ABOUT THIS EXERCISE> Give the listing again word for word. Leave every image out.

RECORDS SHOWN>
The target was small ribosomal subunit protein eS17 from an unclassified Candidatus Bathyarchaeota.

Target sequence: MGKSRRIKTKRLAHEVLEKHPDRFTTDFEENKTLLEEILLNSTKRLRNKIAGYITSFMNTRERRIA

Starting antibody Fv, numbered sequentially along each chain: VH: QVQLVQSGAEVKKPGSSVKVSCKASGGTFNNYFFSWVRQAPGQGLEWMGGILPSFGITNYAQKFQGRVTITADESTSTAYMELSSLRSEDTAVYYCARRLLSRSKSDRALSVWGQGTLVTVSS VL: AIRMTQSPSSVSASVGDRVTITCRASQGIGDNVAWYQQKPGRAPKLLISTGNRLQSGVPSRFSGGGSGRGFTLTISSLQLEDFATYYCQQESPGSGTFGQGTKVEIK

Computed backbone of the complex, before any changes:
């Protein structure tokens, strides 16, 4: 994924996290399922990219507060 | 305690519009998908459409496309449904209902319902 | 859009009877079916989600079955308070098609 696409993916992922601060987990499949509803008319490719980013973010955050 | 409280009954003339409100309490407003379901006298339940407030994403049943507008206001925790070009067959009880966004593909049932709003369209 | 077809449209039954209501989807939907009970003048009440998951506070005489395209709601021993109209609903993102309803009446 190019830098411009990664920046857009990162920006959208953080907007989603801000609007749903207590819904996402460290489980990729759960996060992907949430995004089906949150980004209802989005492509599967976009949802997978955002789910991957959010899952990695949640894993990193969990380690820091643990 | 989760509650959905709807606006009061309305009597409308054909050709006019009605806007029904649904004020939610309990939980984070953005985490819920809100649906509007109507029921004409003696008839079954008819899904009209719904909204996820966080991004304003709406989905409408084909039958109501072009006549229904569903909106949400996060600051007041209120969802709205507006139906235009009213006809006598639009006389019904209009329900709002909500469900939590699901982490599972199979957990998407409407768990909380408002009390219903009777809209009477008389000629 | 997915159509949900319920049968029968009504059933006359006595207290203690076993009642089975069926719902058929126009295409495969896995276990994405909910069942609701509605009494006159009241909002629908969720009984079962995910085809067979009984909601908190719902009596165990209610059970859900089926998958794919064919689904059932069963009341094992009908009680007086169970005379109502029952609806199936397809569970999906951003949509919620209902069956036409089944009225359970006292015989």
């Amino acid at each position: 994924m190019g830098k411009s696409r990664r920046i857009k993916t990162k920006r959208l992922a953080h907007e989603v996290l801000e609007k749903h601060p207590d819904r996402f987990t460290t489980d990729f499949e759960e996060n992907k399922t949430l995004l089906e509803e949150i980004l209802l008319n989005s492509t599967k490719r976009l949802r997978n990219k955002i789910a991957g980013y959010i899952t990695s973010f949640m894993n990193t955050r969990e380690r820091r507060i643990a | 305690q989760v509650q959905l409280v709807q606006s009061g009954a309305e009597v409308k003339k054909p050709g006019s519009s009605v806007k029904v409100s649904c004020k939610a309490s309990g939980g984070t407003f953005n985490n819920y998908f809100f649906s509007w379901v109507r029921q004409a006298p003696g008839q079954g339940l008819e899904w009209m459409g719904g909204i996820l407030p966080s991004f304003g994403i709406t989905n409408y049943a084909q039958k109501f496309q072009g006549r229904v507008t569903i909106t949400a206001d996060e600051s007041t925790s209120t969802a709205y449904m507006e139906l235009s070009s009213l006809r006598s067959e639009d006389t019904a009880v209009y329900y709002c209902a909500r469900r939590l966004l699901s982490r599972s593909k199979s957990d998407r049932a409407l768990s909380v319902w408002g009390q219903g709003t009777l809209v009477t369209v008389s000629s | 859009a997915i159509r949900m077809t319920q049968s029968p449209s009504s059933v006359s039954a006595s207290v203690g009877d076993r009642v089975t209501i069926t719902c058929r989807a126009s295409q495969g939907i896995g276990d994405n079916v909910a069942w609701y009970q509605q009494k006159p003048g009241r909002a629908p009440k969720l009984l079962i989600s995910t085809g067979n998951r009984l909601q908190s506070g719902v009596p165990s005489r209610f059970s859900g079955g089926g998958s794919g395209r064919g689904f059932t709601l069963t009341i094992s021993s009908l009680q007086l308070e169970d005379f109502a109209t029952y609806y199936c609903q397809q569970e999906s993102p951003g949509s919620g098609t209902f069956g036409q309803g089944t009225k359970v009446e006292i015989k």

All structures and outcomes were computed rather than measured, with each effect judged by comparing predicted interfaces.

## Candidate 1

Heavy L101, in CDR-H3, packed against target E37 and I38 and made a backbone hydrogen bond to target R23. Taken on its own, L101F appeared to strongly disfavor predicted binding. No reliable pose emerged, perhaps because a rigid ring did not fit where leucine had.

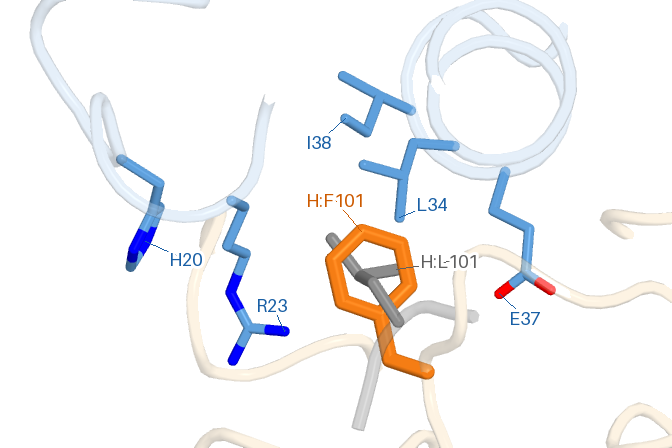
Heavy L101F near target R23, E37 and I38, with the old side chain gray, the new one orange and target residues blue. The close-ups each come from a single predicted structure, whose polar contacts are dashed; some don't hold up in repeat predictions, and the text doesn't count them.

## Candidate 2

SOLUTION TO THIS PROBLEM>
The target was small ribosomal subunit protein eS17 from an unclassified Candidatus Bathyarchaeota.

Target sequence: MGKSRRIKTKRLAHEVLEKHPDRFTTDFEENKTLLEEILLNSTKRLRNKIAGYITSFMNTRERRIA

Starting antibody Fv, numbered sequentially along each chain: VH: QVQLVQSGAEVKKPGSSVKVSCKASGGTFNNYFFSWVRQAPGQGLEWMGGILPSFGITNYAQKFQGRVTITADESTSTAYMELSSLRSEDTAVYYCARRLLSRSKSDRALSVWGQGTLVTVSS VL: AIRMTQSPSSVSASVGDRVTITCRASQGIGDNVAWYQQKPGRAPKLLISTGNRLQSGVPSRFSGGGSGRGFTLTISSLQLEDFATYYCQQESPGSGTFGQGTKVEIK

Computed backbone of the complex, before any changes:
């Protein structure tokens, strides 16, 4: 994924996290399922990219507060 | 305690519009998908459409496309449904209902319902 | 859009009877079916989600079955308070098609 696409993916992922601060987990499949509803008319490719980013973010955050 | 409280009954003339409100309490407003379901006298339940407030994403049943507008206001925790070009067959009880966004593909049932709003369209 | 077809449209039954209501989807939907009970003048009440998951506070005489395209709601021993109209609903993102309803009446 190019830098411009990664920046857009990162920006959208953080907007989603801000609007749903207590819904996402460290489980990729759960996060992907949430995004089906949150980004209802989005492509599967976009949802997978955002789910991957959010899952990695949640894993990193969990380690820091643990 | 989760509650959905709807606006009061309305009597409308054909050709006019009605806007029904649904004020939610309990939980984070953005985490819920809100649906509007109507029921004409003696008839079954008819899904009209719904909204996820966080991004304003709406989905409408084909039958109501072009006549229904569903909106949400996060600051007041209120969802709205507006139906235009009213006809006598639009006389019904209009329900709002909500469900939590699901982490599972199979957990998407409407768990909380408002009390219903009777809209009477008389000629 | 997915159509949900319920049968029968009504059933006359006595207290203690076993009642089975069926719902058929126009295409495969896995276990994405909910069942609701509605009494006159009241909002629908969720009984079962995910085809067979009984909601908190719902009596165990209610059970859900089926998958794919064919689904059932069963009341094992009908009680007086169970005379109502029952609806199936397809569970999906951003949509919620209902069956036409089944009225359970006292015989």
């Amino acid at each position: 994924m190019g830098k411009s696409r990664r920046i857009k993916t990162k920006r959208l992922a953080h907007e989603v996290l801000e609007k749903h601060p207590d819904r996402f987990t460290t489980d990729f499949e759960e996060n992907k399922t949430l995004l089906e509803e949150i980004l209802l008319n989005s492509t599967k490719r976009l949802r997978n990219k955002i789910a991957g980013y959010i899952t990695s973010f949640m894993n990193t955050r969990e380690r820091r507060i643990a | 305690q989760v509650q959905l409280v709807q606006s009061g009954a309305e009597v409308k003339k054909p050709g006019s519009s009605v806007k029904v409100s649904c004020k939610a309490s309990g939980g984070t407003f953005n985490n819920y998908f809100f649906s509007w379901v109507r029921q004409a006298p003696g008839q079954g339940l008819e899904w009209m459409g719904g909204i996820l407030p966080s991004f304003g994403i709406t989905n409408y049943a084909q039958k109501f496309q072009g006549r229904v507008t569903i909106t949400a206001d996060e600051s007041t925790s209120t969802a709205y449904m507006e139906l235009s070009s009213l006809r006598s067959e639009d006389t019904a009880v209009y329900y709002c209902a909500r469900r939590l966004l699901s982490r599972s593909k199979s957990d998407r049932a409407l768990s909380v319902w408002g009390q219903g709003t009777l809209v009477t369209v008389s000629s | 859009a997915i159509r949900m077809t319920q049968s029968p449209s009504s059933v006359s039954a006595s207290v203690g009877d076993r009642v089975t209501i069926t719902c058929r989807a126009s295409q495969g939907i896995g276990d994405n079916v909910a069942w609701y009970q509605q009494k006159p003048g009241r909002a629908p009440k969720l009984l079962i989600s995910t085809g067979n998951r009984l909601q908190s506070g719902v009596p165990s005489r209610f059970s859900g079955g089926g998958s794919g395209r064919g689904f059932t709601l069963t009341i094992s021993s009908l009680q007086l308070e169970d005379f109502a109209t029952y609806y199936c609903q397809q569970e999906s993102p951003g949509s919620g098609t209902f069956g036409q309803g089944t009225k359970v009446e006292i015989k």

All structures and outcomes were computed rather than measured, with each effect judged by comparing predicted interfaces.

## Candidate 1

Heavy L101, in CDR-H3, packed against target E37 and I38 and made a backbone hydrogen bond to target R23. Taken on its own, L101F appeared to strongly disfavor predicted binding. No reliable pose emerged, perhaps because a rigid ring did not fit where leucine had.

Heavy L101F near target R23, E37 and I38, with the old side chain gray, the new one orange and target residues blue. The close-ups each come from a single predicted structure, whose polar contacts are dashed; some don't hold up in repeat predictions, and the text doesn't count them.

## Candidate 2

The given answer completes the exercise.